-------- Data --------
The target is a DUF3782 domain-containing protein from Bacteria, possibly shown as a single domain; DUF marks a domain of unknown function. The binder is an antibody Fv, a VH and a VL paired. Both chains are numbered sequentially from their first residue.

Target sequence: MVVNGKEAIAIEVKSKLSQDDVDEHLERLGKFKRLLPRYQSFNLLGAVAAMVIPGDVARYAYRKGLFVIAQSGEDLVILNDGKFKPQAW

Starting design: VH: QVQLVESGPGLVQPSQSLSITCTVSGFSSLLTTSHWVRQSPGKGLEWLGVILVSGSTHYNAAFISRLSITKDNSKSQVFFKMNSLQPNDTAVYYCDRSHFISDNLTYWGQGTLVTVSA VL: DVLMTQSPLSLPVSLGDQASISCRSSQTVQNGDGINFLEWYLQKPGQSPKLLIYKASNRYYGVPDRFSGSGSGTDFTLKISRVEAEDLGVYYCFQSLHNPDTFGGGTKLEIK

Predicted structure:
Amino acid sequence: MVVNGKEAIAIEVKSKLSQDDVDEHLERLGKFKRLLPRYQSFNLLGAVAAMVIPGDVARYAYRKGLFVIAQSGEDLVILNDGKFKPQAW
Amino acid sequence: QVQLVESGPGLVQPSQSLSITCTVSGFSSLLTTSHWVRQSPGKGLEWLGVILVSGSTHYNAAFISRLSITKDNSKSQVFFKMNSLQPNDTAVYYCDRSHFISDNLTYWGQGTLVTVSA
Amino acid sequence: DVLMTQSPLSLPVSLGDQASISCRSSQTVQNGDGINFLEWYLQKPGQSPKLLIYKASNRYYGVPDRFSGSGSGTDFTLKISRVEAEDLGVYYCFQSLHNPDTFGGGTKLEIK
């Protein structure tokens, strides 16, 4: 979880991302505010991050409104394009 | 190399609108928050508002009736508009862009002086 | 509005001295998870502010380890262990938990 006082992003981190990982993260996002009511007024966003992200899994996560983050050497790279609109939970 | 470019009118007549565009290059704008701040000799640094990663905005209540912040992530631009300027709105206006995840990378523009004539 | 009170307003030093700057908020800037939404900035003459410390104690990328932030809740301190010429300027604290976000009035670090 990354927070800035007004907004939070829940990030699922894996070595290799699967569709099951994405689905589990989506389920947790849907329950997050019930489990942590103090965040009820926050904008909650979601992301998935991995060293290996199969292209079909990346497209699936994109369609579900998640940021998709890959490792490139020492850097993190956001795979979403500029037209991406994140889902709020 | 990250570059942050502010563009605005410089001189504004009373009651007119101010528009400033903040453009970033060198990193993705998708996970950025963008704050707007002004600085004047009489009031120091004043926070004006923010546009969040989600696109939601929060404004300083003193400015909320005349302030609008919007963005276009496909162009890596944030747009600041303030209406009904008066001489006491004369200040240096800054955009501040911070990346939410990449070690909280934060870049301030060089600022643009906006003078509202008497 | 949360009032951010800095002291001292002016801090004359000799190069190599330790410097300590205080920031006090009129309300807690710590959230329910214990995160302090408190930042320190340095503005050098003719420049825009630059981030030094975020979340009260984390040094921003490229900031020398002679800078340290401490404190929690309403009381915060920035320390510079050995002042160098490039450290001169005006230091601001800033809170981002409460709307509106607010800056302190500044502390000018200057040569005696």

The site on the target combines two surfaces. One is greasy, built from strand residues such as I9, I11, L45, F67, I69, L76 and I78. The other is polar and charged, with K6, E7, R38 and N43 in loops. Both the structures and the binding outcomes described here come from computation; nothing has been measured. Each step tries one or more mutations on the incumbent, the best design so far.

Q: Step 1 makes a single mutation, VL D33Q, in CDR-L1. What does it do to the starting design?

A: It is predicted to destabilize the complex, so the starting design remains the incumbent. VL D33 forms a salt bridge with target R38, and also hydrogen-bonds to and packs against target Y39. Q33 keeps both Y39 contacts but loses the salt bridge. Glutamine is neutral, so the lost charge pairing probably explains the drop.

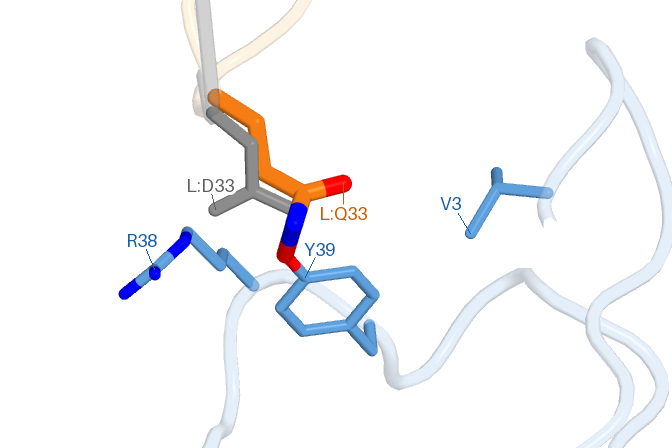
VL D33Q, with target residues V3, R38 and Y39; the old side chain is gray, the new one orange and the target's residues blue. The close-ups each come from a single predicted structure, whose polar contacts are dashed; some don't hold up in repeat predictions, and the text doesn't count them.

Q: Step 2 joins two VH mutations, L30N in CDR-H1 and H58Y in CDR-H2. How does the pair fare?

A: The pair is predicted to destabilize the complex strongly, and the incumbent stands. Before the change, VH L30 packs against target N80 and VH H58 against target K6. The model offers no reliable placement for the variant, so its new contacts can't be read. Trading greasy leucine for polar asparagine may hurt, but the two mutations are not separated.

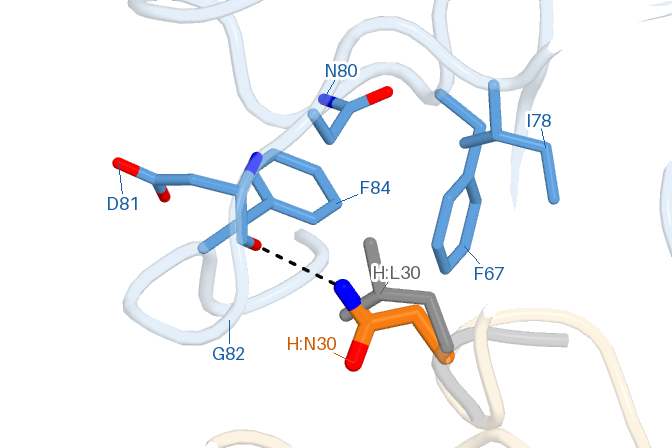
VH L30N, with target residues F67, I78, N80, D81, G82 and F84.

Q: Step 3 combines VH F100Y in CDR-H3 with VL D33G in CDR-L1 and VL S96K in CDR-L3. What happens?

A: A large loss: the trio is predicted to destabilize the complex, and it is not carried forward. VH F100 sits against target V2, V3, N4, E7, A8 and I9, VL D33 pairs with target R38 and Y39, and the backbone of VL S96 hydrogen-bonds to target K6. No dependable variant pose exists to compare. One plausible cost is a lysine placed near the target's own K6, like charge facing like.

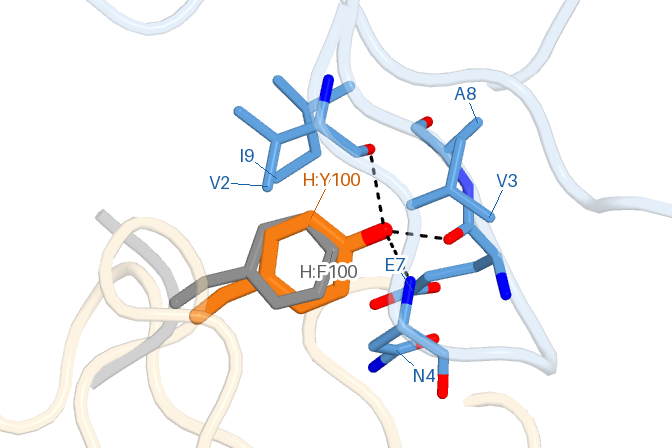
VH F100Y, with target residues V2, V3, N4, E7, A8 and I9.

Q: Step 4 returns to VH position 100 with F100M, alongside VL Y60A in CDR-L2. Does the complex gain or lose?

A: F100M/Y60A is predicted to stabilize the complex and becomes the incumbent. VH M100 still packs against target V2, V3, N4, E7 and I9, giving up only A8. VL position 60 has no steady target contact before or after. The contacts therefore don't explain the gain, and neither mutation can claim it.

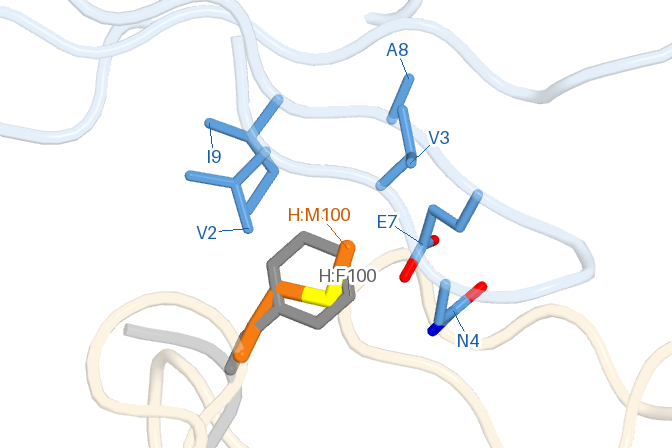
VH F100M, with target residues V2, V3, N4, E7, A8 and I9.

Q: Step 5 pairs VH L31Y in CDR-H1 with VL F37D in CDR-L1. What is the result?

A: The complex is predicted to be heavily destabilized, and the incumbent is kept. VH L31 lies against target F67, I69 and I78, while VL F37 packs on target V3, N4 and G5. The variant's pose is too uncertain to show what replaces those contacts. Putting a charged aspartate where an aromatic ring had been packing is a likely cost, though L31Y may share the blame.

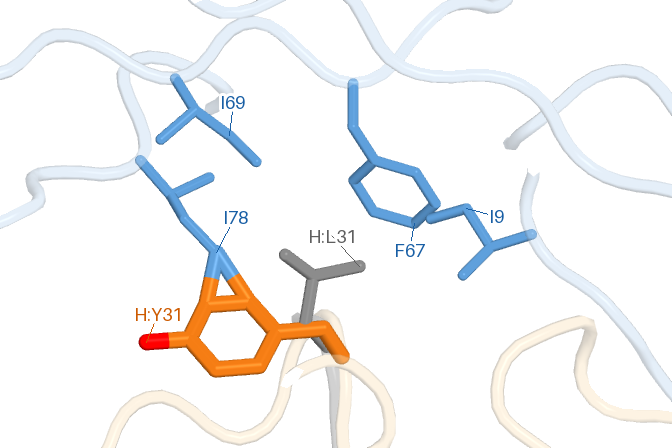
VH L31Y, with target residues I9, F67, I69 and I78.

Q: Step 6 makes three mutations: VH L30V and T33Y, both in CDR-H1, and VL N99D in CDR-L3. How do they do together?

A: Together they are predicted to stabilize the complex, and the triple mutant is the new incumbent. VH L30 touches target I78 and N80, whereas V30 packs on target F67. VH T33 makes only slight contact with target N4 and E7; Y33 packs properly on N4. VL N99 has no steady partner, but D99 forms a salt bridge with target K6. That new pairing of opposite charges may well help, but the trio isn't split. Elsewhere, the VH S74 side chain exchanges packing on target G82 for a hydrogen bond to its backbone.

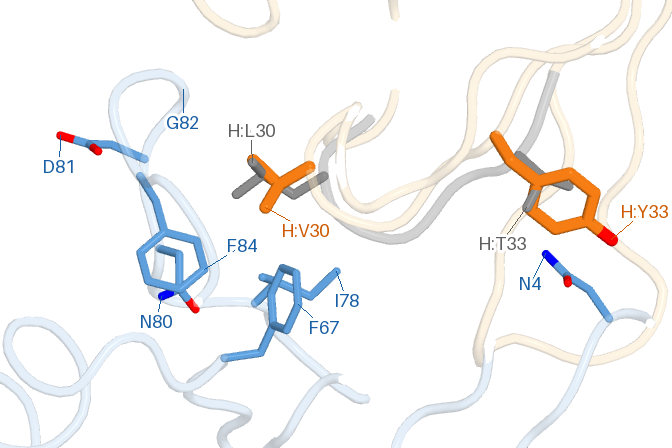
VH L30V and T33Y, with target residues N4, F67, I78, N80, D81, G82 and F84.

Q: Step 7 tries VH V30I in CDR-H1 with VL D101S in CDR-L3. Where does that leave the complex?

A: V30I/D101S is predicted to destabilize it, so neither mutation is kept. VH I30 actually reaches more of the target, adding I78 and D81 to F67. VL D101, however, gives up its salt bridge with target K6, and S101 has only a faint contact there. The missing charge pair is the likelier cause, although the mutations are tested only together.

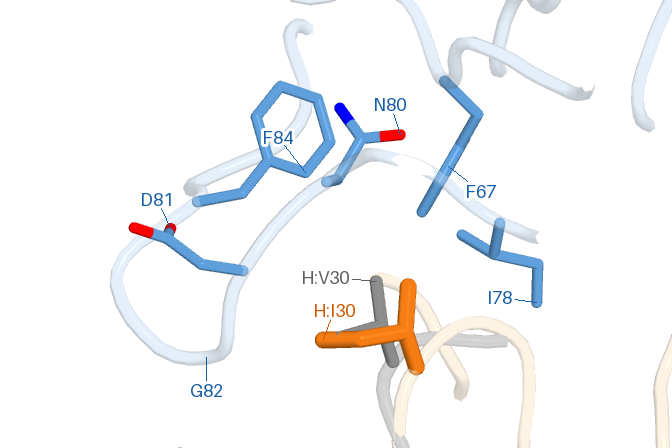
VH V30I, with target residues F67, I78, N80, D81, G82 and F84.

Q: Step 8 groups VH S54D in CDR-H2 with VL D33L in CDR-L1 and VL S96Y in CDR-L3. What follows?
--------
*What you should do*
Pictures aside, reproduce all of the data exactly.

*Task response*
The target is a DUF3782 domain-containing protein from Bacteria, possibly shown as a single domain; DUF marks a domain of unknown function. The binder is an antibody Fv, a VH and a VL paired. Both chains are numbered sequentially from their first residue.

Target sequence: MVVNGKEAIAIEVKSKLSQDDVDEHLERLGKFKRLLPRYQSFNLLGAVAAMVIPGDVARYAYRKGLFVIAQSGEDLVILNDGKFKPQAW

Starting design: VH: QVQLVESGPGLVQPSQSLSITCTVSGFSSLLTTSHWVRQSPGKGLEWLGVILVSGSTHYNAAFISRLSITKDNSKSQVFFKMNSLQPNDTAVYYCDRSHFISDNLTYWGQGTLVTVSA VL: DVLMTQSPLSLPVSLGDQASISCRSSQTVQNGDGINFLEWYLQKPGQSPKLLIYKASNRYYGVPDRFSGSGSGTDFTLKISRVEAEDLGVYYCFQSLHNPDTFGGGTKLEIK

Predicted structure:
Amino acid sequence: MVVNGKEAIAIEVKSKLSQDDVDEHLERLGKFKRLLPRYQSFNLLGAVAAMVIPGDVARYAYRKGLFVIAQSGEDLVILNDGKFKPQAW
Amino acid sequence: QVQLVESGPGLVQPSQSLSITCTVSGFSSLLTTSHWVRQSPGKGLEWLGVILVSGSTHYNAAFISRLSITKDNSKSQVFFKMNSLQPNDTAVYYCDRSHFISDNLTYWGQGTLVTVSA
Amino acid sequence: DVLMTQSPLSLPVSLGDQASISCRSSQTVQNGDGINFLEWYLQKPGQSPKLLIYKASNRYYGVPDRFSGSGSGTDFTLKISRVEAEDLGVYYCFQSLHNPDTFGGGTKLEIK
């Protein structure tokens, strides 16, 4: 979880991302505010991050409104394009 | 190399609108928050508002009736508009862009002086 | 509005001295998870502010380890262990938990 006082992003981190990982993260996002009511007024966003992200899994996560983050050497790279609109939970 | 470019009118007549565009290059704008701040000799640094990663905005209540912040992530631009300027709105206006995840990378523009004539 | 009170307003030093700057908020800037939404900035003459410390104690990328932030809740301190010429300027604290976000009035670090 990354927070800035007004907004939070829940990030699922894996070595290799699967569709099951994405689905589990989506389920947790849907329950997050019930489990942590103090965040009820926050904008909650979601992301998935991995060293290996199969292209079909990346497209699936994109369609579900998640940021998709890959490792490139020492850097993190956001795979979403500029037209991406994140889902709020 | 990250570059942050502010563009605005410089001189504004009373009651007119101010528009400033903040453009970033060198990193993705998708996970950025963008704050707007002004600085004047009489009031120091004043926070004006923010546009969040989600696109939601929060404004300083003193400015909320005349302030609008919007963005276009496909162009890596944030747009600041303030209406009904008066001489006491004369200040240096800054955009501040911070990346939410990449070690909280934060870049301030060089600022643009906006003078509202008497 | 949360009032951010800095002291001292002016801090004359000799190069190599330790410097300590205080920031006090009129309300807690710590959230329910214990995160302090408190930042320190340095503005050098003719420049825009630059981030030094975020979340009260984390040094921003490229900031020398002679800078340290401490404190929690309403009381915060920035320390510079050995002042160098490039450290001169005006230091601001800033809170981002409460709307509106607010800056302190500044502390000018200057040569005696």

The site on the target combines two surfaces. One is greasy, built from strand residues such as I9, I11, L45, F67, I69, L76 and I78. The other is polar and charged, with K6, E7, R38 and N43 in loops. Both the structures and the binding outcomes described here come from computation; nothing has been measured. Each step tries one or more mutations on the incumbent, the best design so far.

Q: Step 1 makes a single mutation, VL D33Q, in CDR-L1. What does it do to the starting design?

A: It is predicted to destabilize the complex, so the starting design remains the incumbent. VL D33 forms a salt bridge with target R38, and also hydrogen-bonds to and packs against target Y39. Q33 keeps both Y39 contacts but loses the salt bridge. Glutamine is neutral, so the lost charge pairing probably explains the drop.

VL D33Q, with target residues V3, R38 and Y39; the old side chain is gray, the new one orange and the target's residues blue. The close-ups each come from a single predicted structure, whose polar contacts are dashed; some don't hold up in repeat predictions, and the text doesn't count them.

Q: Step 2 joins two VH mutations, L30N in CDR-H1 and H58Y in CDR-H2. How does the pair fare?

A: The pair is predicted to destabilize the complex strongly, and the incumbent stands. Before the change, VH L30 packs against target N80 and VH H58 against target K6. The model offers no reliable placement for the variant, so its new contacts can't be read. Trading greasy leucine for polar asparagine may hurt, but the two mutations are not separated.

VH L30N, with target residues F67, I78, N80, D81, G82 and F84.

Q: Step 3 combines VH F100Y in CDR-H3 with VL D33G in CDR-L1 and VL S96K in CDR-L3. What happens?

A: A large loss: the trio is predicted to destabilize the complex, and it is not carried forward. VH F100 sits against target V2, V3, N4, E7, A8 and I9, VL D33 pairs with target R38 and Y39, and the backbone of VL S96 hydrogen-bonds to target K6. No dependable variant pose exists to compare. One plausible cost is a lysine placed near the target's own K6, like charge facing like.

VH F100Y, with target residues V2, V3, N4, E7, A8 and I9.

Q: Step 4 returns to VH position 100 with F100M, alongside VL Y60A in CDR-L2. Does the complex gain or lose?

A: F100M/Y60A is predicted to stabilize the complex and becomes the incumbent. VH M100 still packs against target V2, V3, N4, E7 and I9, giving up only A8. VL position 60 has no steady target contact before or after. The contacts therefore don't explain the gain, and neither mutation can claim it.

VH F100M, with target residues V2, V3, N4, E7, A8 and I9.

Q: Step 5 pairs VH L31Y in CDR-H1 with VL F37D in CDR-L1. What is the result?

A: The complex is predicted to be heavily destabilized, and the incumbent is kept. VH L31 lies against target F67, I69 and I78, while VL F37 packs on target V3, N4 and G5. The variant's pose is too uncertain to show what replaces those contacts. Putting a charged aspartate where an aromatic ring had been packing is a likely cost, though L31Y may share the blame.

VH L31Y, with target residues I9, F67, I69 and I78.

Q: Step 6 makes three mutations: VH L30V and T33Y, both in CDR-H1, and VL N99D in CDR-L3. How do they do together?

A: Together they are predicted to stabilize the complex, and the triple mutant is the new incumbent. VH L30 touches target I78 and N80, whereas V30 packs on target F67. VH T33 makes only slight contact with target N4 and E7; Y33 packs properly on N4. VL N99 has no steady partner, but D99 forms a salt bridge with target K6. That new pairing of opposite charges may well help, but the trio isn't split. Elsewhere, the VH S74 side chain exchanges packing on target G82 for a hydrogen bond to its backbone.

VH L30V and T33Y, with target residues N4, F67, I78, N80, D81, G82 and F84.

Q: Step 7 tries VH V30I in CDR-H1 with VL D101S in CDR-L3. Where does that leave the complex?

A: V30I/D101S is predicted to destabilize it, so neither mutation is kept. VH I30 actually reaches more of the target, adding I78 and D81 to F67. VL D101, however, gives up its salt bridge with target K6, and S101 has only a faint contact there. The missing charge pair is the likelier cause, although the mutations are tested only together.

VH V30I, with target residues F67, I78, N80, D81, G82 and F84.

Q: Step 8 groups VH S54D in CDR-H2 with VL D33L in CDR-L1 and VL S96Y in CDR-L3. What follows?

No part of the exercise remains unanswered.